■ EXERCISE ■
All of the records listed below should be retyped exactly.
-------------------------
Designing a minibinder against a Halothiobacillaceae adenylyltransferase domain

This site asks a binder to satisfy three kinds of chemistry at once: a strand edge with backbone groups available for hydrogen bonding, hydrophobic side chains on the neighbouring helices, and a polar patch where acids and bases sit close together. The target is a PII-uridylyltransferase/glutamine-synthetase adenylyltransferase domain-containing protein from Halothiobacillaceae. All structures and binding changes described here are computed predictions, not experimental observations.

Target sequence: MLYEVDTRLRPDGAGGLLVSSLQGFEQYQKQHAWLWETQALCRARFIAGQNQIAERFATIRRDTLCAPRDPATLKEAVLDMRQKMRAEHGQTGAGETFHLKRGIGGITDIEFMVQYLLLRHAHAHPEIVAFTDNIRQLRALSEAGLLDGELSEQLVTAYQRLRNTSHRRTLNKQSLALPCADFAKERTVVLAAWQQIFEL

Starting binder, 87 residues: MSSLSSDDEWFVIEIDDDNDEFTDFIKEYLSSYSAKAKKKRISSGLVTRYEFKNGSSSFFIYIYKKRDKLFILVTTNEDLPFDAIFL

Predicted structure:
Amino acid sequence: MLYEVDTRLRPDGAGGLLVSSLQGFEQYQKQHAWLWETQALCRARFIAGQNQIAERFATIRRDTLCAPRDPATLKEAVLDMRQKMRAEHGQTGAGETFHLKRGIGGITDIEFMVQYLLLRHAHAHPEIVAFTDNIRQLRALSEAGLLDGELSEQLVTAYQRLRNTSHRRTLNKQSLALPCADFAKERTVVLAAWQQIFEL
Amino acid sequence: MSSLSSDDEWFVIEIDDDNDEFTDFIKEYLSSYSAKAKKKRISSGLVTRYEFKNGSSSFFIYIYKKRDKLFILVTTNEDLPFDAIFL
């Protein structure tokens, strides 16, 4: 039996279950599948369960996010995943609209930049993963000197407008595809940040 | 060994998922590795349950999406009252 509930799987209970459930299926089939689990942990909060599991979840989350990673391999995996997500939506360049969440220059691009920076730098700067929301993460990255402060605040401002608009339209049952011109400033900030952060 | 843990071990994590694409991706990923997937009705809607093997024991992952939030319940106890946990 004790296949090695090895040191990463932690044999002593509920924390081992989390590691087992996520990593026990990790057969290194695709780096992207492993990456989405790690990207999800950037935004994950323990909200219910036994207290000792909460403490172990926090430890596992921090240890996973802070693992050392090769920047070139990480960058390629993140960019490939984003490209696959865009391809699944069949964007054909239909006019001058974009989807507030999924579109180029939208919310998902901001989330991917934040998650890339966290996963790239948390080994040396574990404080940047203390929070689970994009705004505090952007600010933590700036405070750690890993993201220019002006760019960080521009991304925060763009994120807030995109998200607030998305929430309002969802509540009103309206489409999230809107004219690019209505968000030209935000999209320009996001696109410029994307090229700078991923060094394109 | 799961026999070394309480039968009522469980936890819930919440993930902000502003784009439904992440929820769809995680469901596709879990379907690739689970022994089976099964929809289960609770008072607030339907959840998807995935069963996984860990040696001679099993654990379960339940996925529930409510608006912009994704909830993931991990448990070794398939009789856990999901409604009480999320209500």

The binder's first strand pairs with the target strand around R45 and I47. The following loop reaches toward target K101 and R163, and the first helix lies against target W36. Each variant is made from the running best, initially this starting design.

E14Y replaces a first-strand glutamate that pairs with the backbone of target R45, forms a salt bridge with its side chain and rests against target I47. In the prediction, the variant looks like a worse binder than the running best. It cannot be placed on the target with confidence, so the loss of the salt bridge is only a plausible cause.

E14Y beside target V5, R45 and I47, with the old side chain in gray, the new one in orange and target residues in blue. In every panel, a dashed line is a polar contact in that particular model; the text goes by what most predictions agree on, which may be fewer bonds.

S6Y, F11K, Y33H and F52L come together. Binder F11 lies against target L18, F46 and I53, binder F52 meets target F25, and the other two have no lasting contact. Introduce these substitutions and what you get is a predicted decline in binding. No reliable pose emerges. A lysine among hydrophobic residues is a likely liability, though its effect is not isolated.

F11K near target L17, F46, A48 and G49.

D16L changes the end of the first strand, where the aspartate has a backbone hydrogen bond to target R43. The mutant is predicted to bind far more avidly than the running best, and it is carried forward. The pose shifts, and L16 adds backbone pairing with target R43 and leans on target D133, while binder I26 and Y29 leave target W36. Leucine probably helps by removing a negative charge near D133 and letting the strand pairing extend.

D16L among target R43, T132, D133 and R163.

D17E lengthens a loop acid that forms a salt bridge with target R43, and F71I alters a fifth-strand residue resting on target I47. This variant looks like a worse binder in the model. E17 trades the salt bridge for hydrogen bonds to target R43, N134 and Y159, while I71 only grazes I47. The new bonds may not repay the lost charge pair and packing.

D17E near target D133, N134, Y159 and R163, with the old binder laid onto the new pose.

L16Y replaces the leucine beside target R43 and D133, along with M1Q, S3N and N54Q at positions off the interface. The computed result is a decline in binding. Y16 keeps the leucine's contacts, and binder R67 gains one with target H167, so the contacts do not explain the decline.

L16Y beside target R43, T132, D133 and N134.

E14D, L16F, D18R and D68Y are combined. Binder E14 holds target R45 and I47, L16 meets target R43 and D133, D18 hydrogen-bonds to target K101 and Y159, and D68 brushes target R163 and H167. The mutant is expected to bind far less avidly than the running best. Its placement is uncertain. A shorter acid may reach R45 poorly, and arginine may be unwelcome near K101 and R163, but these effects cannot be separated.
-------------------------
■ ANSWER FOR THIS EXERCISE ■
Designing a minibinder against a Halothiobacillaceae adenylyltransferase domain

This site asks a binder to satisfy three kinds of chemistry at once: a strand edge with backbone groups available for hydrogen bonding, hydrophobic side chains on the neighbouring helices, and a polar patch where acids and bases sit close together. The target is a PII-uridylyltransferase/glutamine-synthetase adenylyltransferase domain-containing protein from Halothiobacillaceae. All structures and binding changes described here are computed predictions, not experimental observations.

Target sequence: MLYEVDTRLRPDGAGGLLVSSLQGFEQYQKQHAWLWETQALCRARFIAGQNQIAERFATIRRDTLCAPRDPATLKEAVLDMRQKMRAEHGQTGAGETFHLKRGIGGITDIEFMVQYLLLRHAHAHPEIVAFTDNIRQLRALSEAGLLDGELSEQLVTAYQRLRNTSHRRTLNKQSLALPCADFAKERTVVLAAWQQIFEL

Starting binder, 87 residues: MSSLSSDDEWFVIEIDDDNDEFTDFIKEYLSSYSAKAKKKRISSGLVTRYEFKNGSSSFFIYIYKKRDKLFILVTTNEDLPFDAIFL

Predicted structure:
Amino acid sequence: MLYEVDTRLRPDGAGGLLVSSLQGFEQYQKQHAWLWETQALCRARFIAGQNQIAERFATIRRDTLCAPRDPATLKEAVLDMRQKMRAEHGQTGAGETFHLKRGIGGITDIEFMVQYLLLRHAHAHPEIVAFTDNIRQLRALSEAGLLDGELSEQLVTAYQRLRNTSHRRTLNKQSLALPCADFAKERTVVLAAWQQIFEL
Amino acid sequence: MSSLSSDDEWFVIEIDDDNDEFTDFIKEYLSSYSAKAKKKRISSGLVTRYEFKNGSSSFFIYIYKKRDKLFILVTTNEDLPFDAIFL
């Protein structure tokens, strides 16, 4: 039996279950599948369960996010995943609209930049993963000197407008595809940040 | 060994998922590795349950999406009252 509930799987209970459930299926089939689990942990909060599991979840989350990673391999995996997500939506360049969440220059691009920076730098700067929301993460990255402060605040401002608009339209049952011109400033900030952060 | 843990071990994590694409991706990923997937009705809607093997024991992952939030319940106890946990 004790296949090695090895040191990463932690044999002593509920924390081992989390590691087992996520990593026990990790057969290194695709780096992207492993990456989405790690990207999800950037935004994950323990909200219910036994207290000792909460403490172990926090430890596992921090240890996973802070693992050392090769920047070139990480960058390629993140960019490939984003490209696959865009391809699944069949964007054909239909006019001058974009989807507030999924579109180029939208919310998902901001989330991917934040998650890339966290996963790239948390080994040396574990404080940047203390929070689970994009705004505090952007600010933590700036405070750690890993993201220019002006760019960080521009991304925060763009994120807030995109998200607030998305929430309002969802509540009103309206489409999230809107004219690019209505968000030209935000999209320009996001696109410029994307090229700078991923060094394109 | 799961026999070394309480039968009522469980936890819930919440993930902000502003784009439904992440929820769809995680469901596709879990379907690739689970022994089976099964929809289960609770008072607030339907959840998807995935069963996984860990040696001679099993654990379960339940996925529930409510608006912009994704909830993931991990448990070794398939009789856990999901409604009480999320209500």

The binder's first strand pairs with the target strand around R45 and I47. The following loop reaches toward target K101 and R163, and the first helix lies against target W36. Each variant is made from the running best, initially this starting design.

E14Y replaces a first-strand glutamate that pairs with the backbone of target R45, forms a salt bridge with its side chain and rests against target I47. In the prediction, the variant looks like a worse binder than the running best. It cannot be placed on the target with confidence, so the loss of the salt bridge is only a plausible cause.

E14Y beside target V5, R45 and I47, with the old side chain in gray, the new one in orange and target residues in blue. In every panel, a dashed line is a polar contact in that particular model; the text goes by what most predictions agree on, which may be fewer bonds.

S6Y, F11K, Y33H and F52L come together. Binder F11 lies against target L18, F46 and I53, binder F52 meets target F25, and the other two have no lasting contact. Introduce these substitutions and what you get is a predicted decline in binding. No reliable pose emerges. A lysine among hydrophobic residues is a likely liability, though its effect is not isolated.

F11K near target L17, F46, A48 and G49.

D16L changes the end of the first strand, where the aspartate has a backbone hydrogen bond to target R43. The mutant is predicted to bind far more avidly than the running best, and it is carried forward. The pose shifts, and L16 adds backbone pairing with target R43 and leans on target D133, while binder I26 and Y29 leave target W36. Leucine probably helps by removing a negative charge near D133 and letting the strand pairing extend.

D16L among target R43, T132, D133 and R163.

D17E lengthens a loop acid that forms a salt bridge with target R43, and F71I alters a fifth-strand residue resting on target I47. This variant looks like a worse binder in the model. E17 trades the salt bridge for hydrogen bonds to target R43, N134 and Y159, while I71 only grazes I47. The new bonds may not repay the lost charge pair and packing.

D17E near target D133, N134, Y159 and R163, with the old binder laid onto the new pose.

L16Y replaces the leucine beside target R43 and D133, along with M1Q, S3N and N54Q at positions off the interface. The computed result is a decline in binding. Y16 keeps the leucine's contacts, and binder R67 gains one with target H167, so the contacts do not explain the decline.

L16Y beside target R43, T132, D133 and N134.

E14D, L16F, D18R and D68Y are combined. Binder E14 holds target R45 and I47, L16 meets target R43 and D133, D18 hydrogen-bonds to target K101 and Y159, and D68 brushes target R163 and H167. The mutant is expected to bind far less avidly than the running best. Its placement is uncertain. A shorter acid may reach R45 poorly, and arginine may be unwelcome near K101 and R163, but these effects cannot be separated.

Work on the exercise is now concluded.